[Given entries]

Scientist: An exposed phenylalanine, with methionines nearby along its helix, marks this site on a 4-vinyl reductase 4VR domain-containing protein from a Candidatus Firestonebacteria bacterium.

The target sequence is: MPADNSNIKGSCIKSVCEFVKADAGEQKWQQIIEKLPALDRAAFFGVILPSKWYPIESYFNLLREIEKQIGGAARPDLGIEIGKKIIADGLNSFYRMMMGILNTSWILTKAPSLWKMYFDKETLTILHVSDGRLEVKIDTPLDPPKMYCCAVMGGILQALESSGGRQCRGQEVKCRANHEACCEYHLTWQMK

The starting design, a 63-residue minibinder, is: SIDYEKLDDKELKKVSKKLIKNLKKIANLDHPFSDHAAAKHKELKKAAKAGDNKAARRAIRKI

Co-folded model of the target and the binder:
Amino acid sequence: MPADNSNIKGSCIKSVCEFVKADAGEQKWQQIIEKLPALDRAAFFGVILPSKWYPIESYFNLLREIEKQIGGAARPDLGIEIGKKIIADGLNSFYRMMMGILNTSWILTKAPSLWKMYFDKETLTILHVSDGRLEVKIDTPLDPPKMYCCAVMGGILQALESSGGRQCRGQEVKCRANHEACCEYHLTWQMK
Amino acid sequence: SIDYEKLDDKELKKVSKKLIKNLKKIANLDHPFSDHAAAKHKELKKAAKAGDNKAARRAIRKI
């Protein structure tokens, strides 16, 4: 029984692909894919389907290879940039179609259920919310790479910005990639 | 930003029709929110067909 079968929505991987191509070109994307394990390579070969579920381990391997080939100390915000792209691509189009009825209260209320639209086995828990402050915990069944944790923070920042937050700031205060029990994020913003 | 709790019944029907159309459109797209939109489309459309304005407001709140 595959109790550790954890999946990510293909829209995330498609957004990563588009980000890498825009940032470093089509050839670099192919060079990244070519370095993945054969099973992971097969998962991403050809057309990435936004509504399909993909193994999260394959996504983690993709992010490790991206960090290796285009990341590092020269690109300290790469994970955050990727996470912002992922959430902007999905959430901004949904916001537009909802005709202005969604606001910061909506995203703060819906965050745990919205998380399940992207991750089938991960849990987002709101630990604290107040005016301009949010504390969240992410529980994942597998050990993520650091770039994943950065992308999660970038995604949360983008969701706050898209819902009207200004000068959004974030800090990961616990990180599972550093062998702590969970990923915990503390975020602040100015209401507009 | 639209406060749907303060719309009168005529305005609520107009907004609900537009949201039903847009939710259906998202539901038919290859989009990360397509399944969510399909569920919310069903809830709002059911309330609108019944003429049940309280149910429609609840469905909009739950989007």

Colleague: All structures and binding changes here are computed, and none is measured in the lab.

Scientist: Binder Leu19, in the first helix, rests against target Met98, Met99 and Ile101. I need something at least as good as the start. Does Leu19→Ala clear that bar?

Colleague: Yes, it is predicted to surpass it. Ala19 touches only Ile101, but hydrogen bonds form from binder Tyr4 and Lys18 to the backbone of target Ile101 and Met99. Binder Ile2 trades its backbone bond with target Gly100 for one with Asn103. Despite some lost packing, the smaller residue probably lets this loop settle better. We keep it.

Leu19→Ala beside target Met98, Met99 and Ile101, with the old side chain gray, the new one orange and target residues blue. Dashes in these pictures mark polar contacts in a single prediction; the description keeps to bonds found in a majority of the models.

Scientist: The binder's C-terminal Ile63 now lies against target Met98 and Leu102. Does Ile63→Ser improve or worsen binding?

[/Given entries]

Within the listing above, filter for lines holding the string "binding" and copy each one.

• [Solution]
Colleague: All structures and binding changes here are computed, and none is measured in the lab.
Scientist: The binder's C-terminal Ile63 now lies against target Met98 and Leu102. Does Ile63→Ser improve or worsen binding?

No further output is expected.